» Work required
Please look for the string "near" below and report every line in which it occurs.

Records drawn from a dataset

──────────────────────────────

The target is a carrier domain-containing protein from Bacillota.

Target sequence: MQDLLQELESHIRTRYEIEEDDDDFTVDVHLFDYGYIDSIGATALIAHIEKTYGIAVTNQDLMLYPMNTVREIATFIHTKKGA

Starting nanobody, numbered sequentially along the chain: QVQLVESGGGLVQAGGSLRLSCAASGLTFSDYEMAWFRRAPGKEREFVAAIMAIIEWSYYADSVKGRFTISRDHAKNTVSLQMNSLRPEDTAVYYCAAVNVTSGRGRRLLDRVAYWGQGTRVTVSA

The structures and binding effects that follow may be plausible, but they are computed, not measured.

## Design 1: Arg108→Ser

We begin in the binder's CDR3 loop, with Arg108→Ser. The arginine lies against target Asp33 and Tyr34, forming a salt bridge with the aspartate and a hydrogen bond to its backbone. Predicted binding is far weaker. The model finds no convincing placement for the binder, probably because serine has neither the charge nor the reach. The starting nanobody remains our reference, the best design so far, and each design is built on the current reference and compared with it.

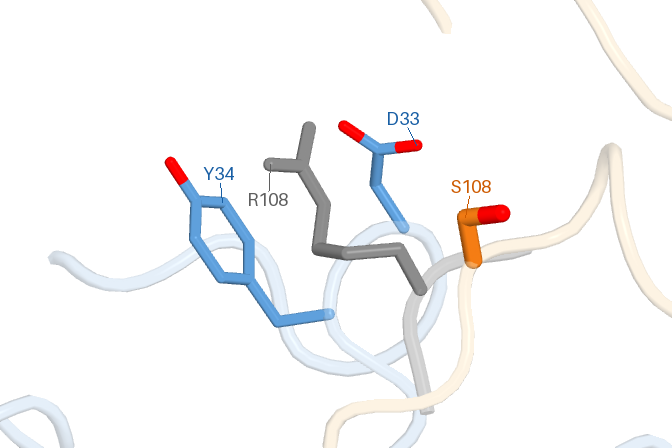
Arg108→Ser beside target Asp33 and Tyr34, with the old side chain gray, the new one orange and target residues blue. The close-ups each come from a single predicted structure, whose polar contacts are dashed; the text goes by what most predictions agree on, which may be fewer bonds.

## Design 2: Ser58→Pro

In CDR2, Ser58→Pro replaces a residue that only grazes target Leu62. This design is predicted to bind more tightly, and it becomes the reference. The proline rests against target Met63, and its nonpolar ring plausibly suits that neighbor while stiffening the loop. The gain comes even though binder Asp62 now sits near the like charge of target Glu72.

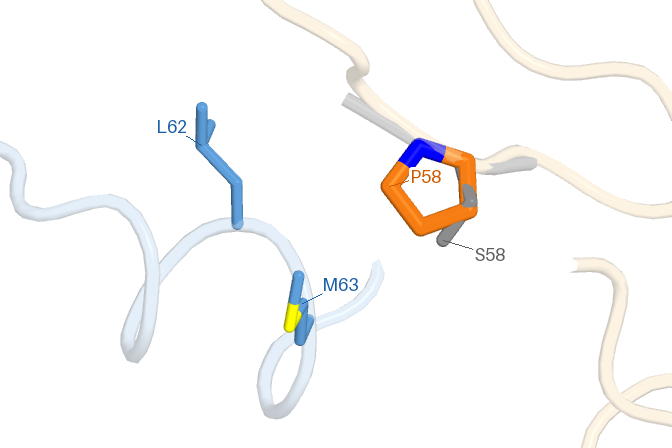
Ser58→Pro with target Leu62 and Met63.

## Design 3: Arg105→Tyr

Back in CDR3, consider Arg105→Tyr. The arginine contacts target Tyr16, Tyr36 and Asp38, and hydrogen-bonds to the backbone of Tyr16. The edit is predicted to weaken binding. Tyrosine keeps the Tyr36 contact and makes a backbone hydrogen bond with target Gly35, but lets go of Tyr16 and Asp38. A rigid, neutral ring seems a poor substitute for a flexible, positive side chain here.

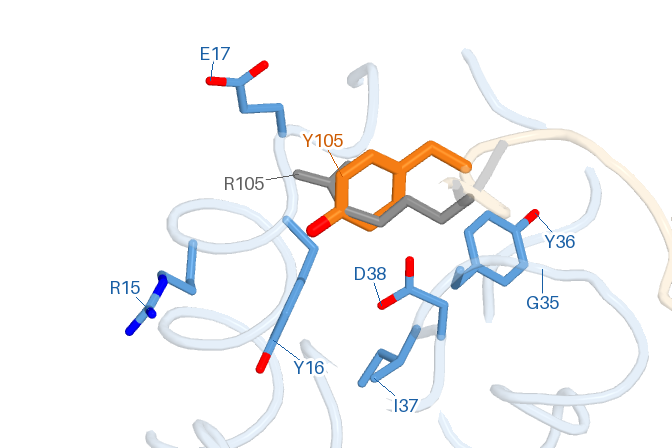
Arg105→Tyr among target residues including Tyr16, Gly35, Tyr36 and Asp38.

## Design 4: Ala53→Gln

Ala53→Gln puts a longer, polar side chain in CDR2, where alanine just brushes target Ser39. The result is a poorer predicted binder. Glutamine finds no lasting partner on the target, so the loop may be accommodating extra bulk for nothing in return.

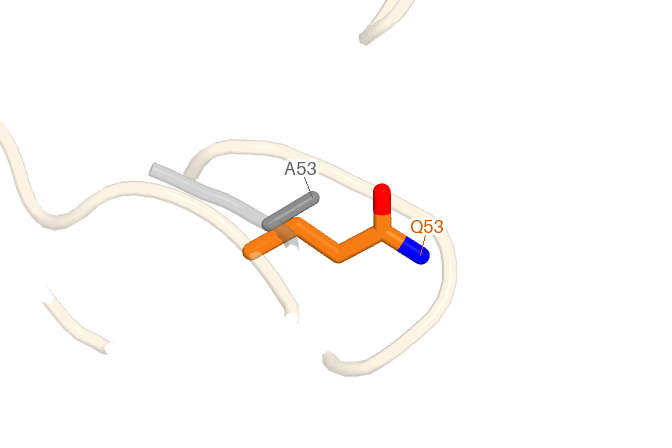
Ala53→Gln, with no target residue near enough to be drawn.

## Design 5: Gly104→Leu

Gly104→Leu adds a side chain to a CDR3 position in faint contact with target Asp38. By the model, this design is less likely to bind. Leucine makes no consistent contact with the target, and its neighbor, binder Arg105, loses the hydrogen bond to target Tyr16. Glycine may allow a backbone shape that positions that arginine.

──────────────────────────────

» Written answer
In CDR2, Ser58→Pro replaces a residue that only grazes target Leu62. This design is predicted to bind more tightly, and it becomes the reference. The proline rests against target Met63, and its nonpolar ring plausibly suits that neighbor while stiffening the loop. The gain comes even though binder Asp62 now sits near the like charge of target Glu72.
Ala53→Gln, with no target residue near enough to be drawn.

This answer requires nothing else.